HOUSTON (AP) - When Kelvin Sampson coached at Washington State in the late 1980s his son Kellen and daughter Lauren loved for him to read to them before bed each night.
The only time dad would miss story time was the night before games when he’d meet with his team late to go over film. It was then he decided that instead of spending the evening before games at the gym, he’d bring the team home. The compromise allowed him to get film work done and not miss that precious ritual with his children.
More than 30 years later, it is a practice that’s still alive at Houston. The entire team piles into the Sampson house to prepare for the next opponent, eat his wife Karen’s delicious homemade chocolate chip cookies and bond like a family.
The routine is something Sampson and his players agree has created an environment of trust, an integral ingredient in the ninth-ranked Cougars’ success this season.
“They’ve got to know you care,” Sampson said. “They’ve got to know you’re genuine and once you build that you can get them to run through a wall for you.”
Sampson has turned Houston into a power and revived a career that was derailed by NCAA violations regarding impermissible calls to recruits at both Oklahoma and Indiana. Those violations resulted in a five-year show cause order from the NCAA that kept Sampson, who took Oklahoma to the Final Four in 2002, out of college coaching until he was hired at Houston in 2014.
The Cougars are ranked in the top 10 for the first time since the 1983-84 squad ended the regular season at No. 5, and they have won a nation-best 32 straight home games. Houston has won 10 in a row since its only loss at Temple on Jan. 9.
Sampson knows 18- to 21-year-old college students have a lot going on outside of basketball, but for him every day is a chance to show players their importance to him.
“You work at it,” he said. “This team is my life. I don’t have to be their life but they are my life.”
The players beam when the visits to Sampson’s house are brought up and wouldn’t stop talking about Karen’s cookies, which one player said he “loves dearly.”
“That’s tradition,” leading scorer Corey Davis Jr. said. “We go there before every home game, eat those amazing cookies, spend some time with each other, just sit down and talk. It really feels good. It feels like a family.”
It also feels like the program is back, and it’s not out of line to talk about returning to the hallowed days of the Phi Slama Jama teams led by Hakeem Olajuwon, Elvin Hayes and Clyde Drexler in the 1980s that reached the Final Four in three straight seasons.
Galen Robinson Jr. knows Houston’s rich history well even though it came more than a decade before he was born. And having grown up in Houston, he takes special pride in helping bring the Cougars back into the national spotlight after years of struggles.

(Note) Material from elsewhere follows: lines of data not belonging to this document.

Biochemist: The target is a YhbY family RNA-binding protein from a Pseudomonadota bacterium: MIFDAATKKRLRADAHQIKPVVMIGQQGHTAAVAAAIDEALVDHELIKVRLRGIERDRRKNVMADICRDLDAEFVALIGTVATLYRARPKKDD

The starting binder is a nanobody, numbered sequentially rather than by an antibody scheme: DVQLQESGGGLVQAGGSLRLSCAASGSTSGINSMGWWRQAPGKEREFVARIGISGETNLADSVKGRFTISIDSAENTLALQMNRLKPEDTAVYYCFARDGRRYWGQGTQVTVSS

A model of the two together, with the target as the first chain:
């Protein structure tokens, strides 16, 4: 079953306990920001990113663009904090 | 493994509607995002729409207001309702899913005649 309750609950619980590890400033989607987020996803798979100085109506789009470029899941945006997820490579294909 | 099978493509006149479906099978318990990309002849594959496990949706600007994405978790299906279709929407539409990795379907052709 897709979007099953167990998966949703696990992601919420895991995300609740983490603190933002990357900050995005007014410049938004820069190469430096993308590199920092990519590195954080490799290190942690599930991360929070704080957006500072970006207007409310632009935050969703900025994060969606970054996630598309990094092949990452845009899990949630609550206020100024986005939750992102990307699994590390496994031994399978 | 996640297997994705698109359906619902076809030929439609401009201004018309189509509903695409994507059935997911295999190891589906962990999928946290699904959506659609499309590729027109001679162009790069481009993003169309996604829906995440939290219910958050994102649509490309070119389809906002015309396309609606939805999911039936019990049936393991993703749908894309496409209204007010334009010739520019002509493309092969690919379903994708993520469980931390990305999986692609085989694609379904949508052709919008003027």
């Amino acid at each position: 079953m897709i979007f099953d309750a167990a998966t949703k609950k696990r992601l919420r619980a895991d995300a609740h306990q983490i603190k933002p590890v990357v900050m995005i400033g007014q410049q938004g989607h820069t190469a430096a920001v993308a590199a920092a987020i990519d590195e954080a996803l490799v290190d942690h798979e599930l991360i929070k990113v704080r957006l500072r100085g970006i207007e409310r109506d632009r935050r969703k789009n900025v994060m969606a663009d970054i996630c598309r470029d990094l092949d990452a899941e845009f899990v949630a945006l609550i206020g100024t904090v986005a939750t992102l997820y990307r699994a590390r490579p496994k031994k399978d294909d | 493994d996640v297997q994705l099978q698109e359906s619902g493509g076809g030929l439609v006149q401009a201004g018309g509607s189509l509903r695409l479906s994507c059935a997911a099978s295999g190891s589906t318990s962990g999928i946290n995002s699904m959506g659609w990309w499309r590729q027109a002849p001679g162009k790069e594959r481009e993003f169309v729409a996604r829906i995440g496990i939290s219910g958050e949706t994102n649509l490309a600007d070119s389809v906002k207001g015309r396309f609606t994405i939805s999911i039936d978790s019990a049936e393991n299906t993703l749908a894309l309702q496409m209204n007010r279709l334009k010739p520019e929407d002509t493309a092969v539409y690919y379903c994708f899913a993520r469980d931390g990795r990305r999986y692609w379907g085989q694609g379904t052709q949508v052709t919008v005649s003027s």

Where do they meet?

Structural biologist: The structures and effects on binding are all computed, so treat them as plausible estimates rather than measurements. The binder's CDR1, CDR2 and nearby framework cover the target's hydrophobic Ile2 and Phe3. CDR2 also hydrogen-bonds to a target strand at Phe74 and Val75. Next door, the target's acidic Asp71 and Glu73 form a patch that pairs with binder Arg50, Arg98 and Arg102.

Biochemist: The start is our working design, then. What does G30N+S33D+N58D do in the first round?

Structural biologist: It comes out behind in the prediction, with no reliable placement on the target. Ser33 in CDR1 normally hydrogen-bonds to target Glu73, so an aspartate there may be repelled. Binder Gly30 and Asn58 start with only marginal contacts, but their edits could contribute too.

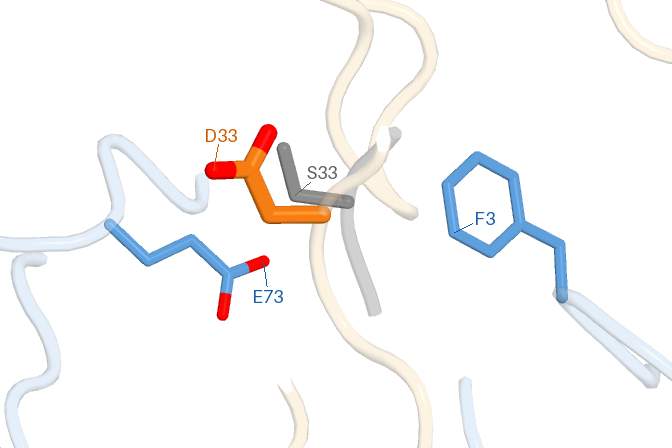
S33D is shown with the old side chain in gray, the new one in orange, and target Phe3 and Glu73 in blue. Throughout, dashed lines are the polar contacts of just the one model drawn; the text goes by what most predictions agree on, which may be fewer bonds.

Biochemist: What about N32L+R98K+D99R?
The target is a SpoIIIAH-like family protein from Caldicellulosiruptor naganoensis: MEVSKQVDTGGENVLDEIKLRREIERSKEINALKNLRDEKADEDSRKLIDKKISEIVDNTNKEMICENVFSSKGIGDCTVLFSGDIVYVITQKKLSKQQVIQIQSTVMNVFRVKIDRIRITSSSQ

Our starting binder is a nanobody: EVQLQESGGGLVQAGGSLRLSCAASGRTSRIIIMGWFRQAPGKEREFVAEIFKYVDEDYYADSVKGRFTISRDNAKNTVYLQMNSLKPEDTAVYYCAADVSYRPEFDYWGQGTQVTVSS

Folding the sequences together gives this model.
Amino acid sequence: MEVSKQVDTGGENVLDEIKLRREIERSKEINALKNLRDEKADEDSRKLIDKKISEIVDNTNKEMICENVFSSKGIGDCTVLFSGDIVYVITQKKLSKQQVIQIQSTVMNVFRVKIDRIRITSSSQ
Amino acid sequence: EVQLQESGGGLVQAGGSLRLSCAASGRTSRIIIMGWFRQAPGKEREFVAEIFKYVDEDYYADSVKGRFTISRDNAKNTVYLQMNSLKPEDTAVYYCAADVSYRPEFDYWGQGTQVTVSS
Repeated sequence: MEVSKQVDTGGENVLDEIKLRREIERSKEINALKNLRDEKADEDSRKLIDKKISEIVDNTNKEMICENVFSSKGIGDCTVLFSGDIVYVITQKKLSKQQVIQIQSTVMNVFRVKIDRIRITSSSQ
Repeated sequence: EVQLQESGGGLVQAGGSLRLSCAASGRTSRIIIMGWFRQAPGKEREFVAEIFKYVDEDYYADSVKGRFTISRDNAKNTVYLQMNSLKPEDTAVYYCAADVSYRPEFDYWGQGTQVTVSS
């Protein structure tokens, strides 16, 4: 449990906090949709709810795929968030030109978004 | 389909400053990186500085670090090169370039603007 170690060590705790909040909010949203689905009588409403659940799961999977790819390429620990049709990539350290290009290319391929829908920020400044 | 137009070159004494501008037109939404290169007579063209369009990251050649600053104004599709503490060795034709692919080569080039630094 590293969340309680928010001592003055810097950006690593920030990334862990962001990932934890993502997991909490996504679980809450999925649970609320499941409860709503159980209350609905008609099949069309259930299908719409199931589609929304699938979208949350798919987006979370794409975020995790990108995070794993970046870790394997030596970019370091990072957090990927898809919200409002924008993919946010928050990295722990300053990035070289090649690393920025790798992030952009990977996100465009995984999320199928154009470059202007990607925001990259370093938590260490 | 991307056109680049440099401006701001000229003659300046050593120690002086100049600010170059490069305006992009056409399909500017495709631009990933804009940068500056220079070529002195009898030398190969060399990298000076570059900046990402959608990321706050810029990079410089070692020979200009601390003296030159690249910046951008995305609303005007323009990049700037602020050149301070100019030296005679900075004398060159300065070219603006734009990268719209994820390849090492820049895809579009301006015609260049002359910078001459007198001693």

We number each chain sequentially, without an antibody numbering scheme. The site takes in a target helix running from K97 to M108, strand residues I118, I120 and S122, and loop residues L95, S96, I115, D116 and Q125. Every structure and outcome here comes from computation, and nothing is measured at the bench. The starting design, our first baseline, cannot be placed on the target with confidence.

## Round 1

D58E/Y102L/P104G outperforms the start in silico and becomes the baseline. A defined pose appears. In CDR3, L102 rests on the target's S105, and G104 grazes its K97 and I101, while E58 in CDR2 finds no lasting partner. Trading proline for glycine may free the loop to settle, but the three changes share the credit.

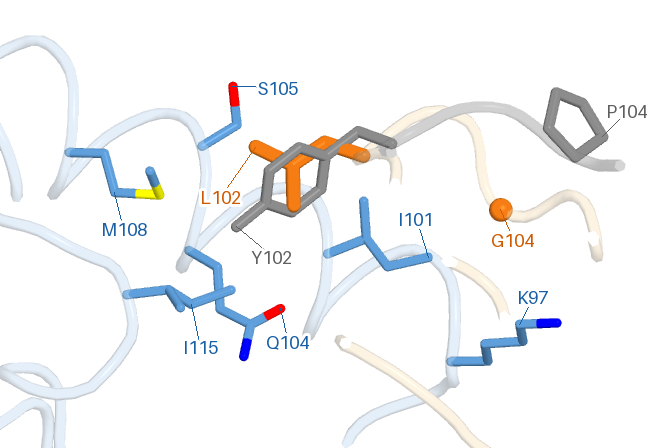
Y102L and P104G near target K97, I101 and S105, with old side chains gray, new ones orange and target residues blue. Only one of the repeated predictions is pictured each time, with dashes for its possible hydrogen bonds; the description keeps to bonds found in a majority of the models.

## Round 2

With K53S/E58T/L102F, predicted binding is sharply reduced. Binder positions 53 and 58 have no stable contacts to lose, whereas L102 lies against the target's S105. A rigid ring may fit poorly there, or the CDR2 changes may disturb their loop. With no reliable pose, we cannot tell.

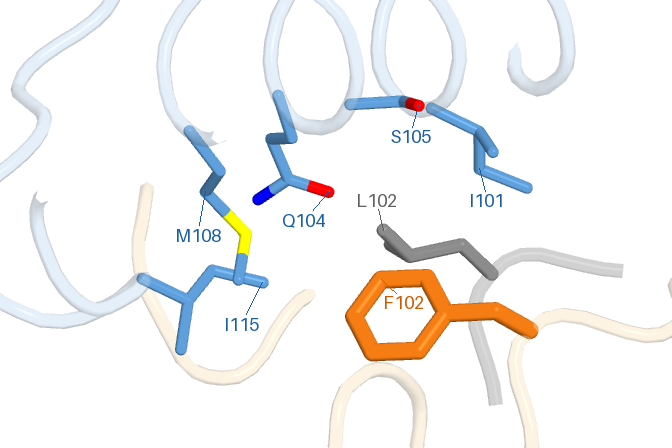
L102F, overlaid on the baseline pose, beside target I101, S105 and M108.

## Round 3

“I knew it was a drought and I knew that coach Sampson was going to be the coach to get us over the hump,” Robinson said. “And when the rankings were released and it said we were the highest-ranked Houston team since Phi Slama Jama, to even be in the same sentence with Phi Slama Jama, that’s basketball royalty. And to be able to bring life back to Houston basketball, it’s priceless.”
Sampson last year guided Houston to its first NCAA appearance since 2010 and the Cougars fell one win short of the Sweet Sixteen on a buzzer-beating 3-pointer by Michigan. So it was back to the drawing board. He said he loves the sense of responsibility each member of his team has in representing the school on and off the court.
“We work at chemistry,” he said. “We weed out egos and prima donnas and entitlement. That’s the first thing that’s got to go … you’re walking into an environment where the most important thing I could teach these kids is that they’re playing for something bigger than you.”
Armoni Brooks, who is second to Davis on the team in scoring, has bought into Sampson’s philosophy because he believes his coach is always “looking out for your best interest.”
“He’ll always do what he feels like is right for the team,” Brooks said. “And we all have that in our hearts in the first place and we just want to help the team succeed in any way possible.”
Davis recalled Sampson’s honesty during a recruiting trip and said he found it refreshing.
“On my visit we were sitting in the practice facility and he said: ’I’m just going to let you know right now that you’re walking into a guard-heavy situation so you’re going to have to earn every minute you play,’” Davis said. “And I looked at him and it took me aback, but that’s the moment where I was like: ’OK this is where I need to be.’”
Just as Sampson has seen Kellen and Lauren grow into adults working on his staff, he has seen his basketball family grow and mature throughout the season.
“They went from hoping they could win, to thinking they could win, to knowing they could win,” Sampson said.
The Cougars say they are far from done. They have their eyes on not only matching Phi Slama Jama’s success, but exceeding those teams by finally bringing a national championship to their sparkling new facilities in the shadow of downtown Houston.
“We’re not satisfied with where we are,” Brooks said. “We’re still hungry. We’ve still got a lot more to prove and we’re going to keep playing with that chip on our shoulder.”